Das Gesundheitswesen muss am Patienten ausgerichtet werden.
Wem nur so etwas Banales wie der Bruch eines Arms widerfährt, der lernt nicht nur fast alle Facetten und Subspezialitäten des deutschen Gesundheitswesens kennen, sondern dem wird schnell deutlich, mit welchen Problemen Menschen mit und ohne Handicaps zu kämpfen haben, wenn sie den Eingang P für Patienten ins System nehmen. Dies gilt nicht nur für das unzureichende Management bei der Entlassung aus dem Krankenhaus. Von wem soll man denn jetzt ambulant weiter behandelt werden? Von der Hausärztin, die die OP-Wunde versorgt und die Schmerzmittel verschreibt? Vom Chirurgen, der Krankengymnastik verordnet und die Klammern aus der Wunde zieht? Vom Neurochirurgen oder Neurologen, wenn ein Nerv durch die Fraktur gequetscht ist? Am besten von allen, denn von jeder und jedem werden Beiträge zum Heilungsprozess benötigt.
Der Neurologe kann zur näheren Abklärung des Nervenleidens gegebenenfalls aufwendige bildgebende Verfahren wie Computer- oder Magnetresonanztomographie heranziehen. All das würde von der Krankenkasse bezahlt. Nicht bezahlt wird in einem solchen Fall die Sonographie – vulgo der Ultraschall. Die verlangt mehr Geschick vom ausführenden Arzt, ist aber deutlich aussagekräftiger. Im Leistungskatalog der gesetzlichen Krankenversicherung ist das aber nicht vorgesehen, angeblich weil man eine unkontrollierte Mengenausweitung fürchtet.

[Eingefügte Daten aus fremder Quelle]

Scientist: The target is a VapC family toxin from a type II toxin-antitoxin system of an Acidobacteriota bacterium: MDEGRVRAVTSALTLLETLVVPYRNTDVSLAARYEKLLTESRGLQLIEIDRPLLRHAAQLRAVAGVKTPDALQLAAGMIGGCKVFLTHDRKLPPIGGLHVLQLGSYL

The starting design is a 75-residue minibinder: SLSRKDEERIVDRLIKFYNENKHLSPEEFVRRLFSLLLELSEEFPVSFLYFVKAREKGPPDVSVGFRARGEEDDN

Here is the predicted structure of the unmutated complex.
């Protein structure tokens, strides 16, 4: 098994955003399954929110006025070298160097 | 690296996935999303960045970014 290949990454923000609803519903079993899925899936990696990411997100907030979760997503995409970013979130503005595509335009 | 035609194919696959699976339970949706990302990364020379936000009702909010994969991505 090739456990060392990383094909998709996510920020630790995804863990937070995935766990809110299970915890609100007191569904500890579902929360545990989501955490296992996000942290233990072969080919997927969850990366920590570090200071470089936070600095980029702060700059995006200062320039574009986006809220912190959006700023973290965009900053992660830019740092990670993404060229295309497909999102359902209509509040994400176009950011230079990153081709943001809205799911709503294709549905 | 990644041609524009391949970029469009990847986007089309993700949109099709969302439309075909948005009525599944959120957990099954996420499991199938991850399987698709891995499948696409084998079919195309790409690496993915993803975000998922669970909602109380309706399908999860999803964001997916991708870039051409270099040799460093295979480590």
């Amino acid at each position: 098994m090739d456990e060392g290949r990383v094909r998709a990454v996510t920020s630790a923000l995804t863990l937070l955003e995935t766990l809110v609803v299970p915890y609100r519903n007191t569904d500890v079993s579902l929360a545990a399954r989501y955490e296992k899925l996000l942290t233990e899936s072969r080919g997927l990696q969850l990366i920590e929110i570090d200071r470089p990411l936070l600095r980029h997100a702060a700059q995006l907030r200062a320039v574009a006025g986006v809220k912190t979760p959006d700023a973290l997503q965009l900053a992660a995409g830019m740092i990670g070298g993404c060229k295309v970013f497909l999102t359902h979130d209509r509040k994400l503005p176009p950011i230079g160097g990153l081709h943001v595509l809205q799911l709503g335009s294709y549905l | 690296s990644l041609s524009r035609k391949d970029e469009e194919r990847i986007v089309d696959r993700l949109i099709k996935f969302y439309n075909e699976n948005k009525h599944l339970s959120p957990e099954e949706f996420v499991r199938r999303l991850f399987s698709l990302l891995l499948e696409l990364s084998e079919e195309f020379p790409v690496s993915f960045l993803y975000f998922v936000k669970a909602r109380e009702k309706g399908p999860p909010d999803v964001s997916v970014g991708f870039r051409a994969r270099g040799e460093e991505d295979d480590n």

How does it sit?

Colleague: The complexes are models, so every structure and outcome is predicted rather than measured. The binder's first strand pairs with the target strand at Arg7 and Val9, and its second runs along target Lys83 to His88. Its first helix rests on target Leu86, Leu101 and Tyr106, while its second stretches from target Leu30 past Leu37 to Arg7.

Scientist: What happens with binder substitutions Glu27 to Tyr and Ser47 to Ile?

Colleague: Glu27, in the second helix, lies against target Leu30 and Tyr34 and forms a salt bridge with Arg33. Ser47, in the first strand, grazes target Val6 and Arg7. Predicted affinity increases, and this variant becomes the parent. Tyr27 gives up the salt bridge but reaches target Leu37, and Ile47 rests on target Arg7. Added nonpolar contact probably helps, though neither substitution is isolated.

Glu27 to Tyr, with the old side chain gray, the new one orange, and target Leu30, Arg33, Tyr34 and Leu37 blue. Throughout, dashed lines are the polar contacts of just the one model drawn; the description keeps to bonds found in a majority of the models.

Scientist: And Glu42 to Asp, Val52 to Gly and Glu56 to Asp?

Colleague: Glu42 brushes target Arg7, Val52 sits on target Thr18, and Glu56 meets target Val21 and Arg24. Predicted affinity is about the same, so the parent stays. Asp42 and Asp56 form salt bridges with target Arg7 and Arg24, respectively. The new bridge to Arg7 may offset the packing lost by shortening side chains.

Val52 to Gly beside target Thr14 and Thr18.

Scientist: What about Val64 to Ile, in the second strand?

Aber auch in der Selbstversorgung kämpft der Verunfallte mit Hindernissen, die nicht auf eine durchdachte Prozessorganisation der ambulanten Versorgung schließen lassen. Während des Krankenhausaufenthalts wurden die notwendigen Medikamente in speziellen, einarmig zu bedienenden Behältnissen ans Bett gebracht. Daheim müssen sie mühsam aus harten oder (viel schlimmer) weichen Blistern gequetscht werden. Das ist speziell bei Arzneien in Nanogröße eine Herausforderung der besonderen Art.
Nicht allein in der großen Politik werden Fehler bei der Steuerung der gesundheitlichen Versorgung gemacht. Die Ärgernisse liegen häufig in der Abwesenheit der Nutzerperspektive bei der Ausgestaltung der Details. Also bitte auch bei den vermeintlich kleinen Dingen die Betroffenen einbinden und den gesunden Menschenverstand einschalten. Dann wäre manches Handicap nur noch halb so schwer.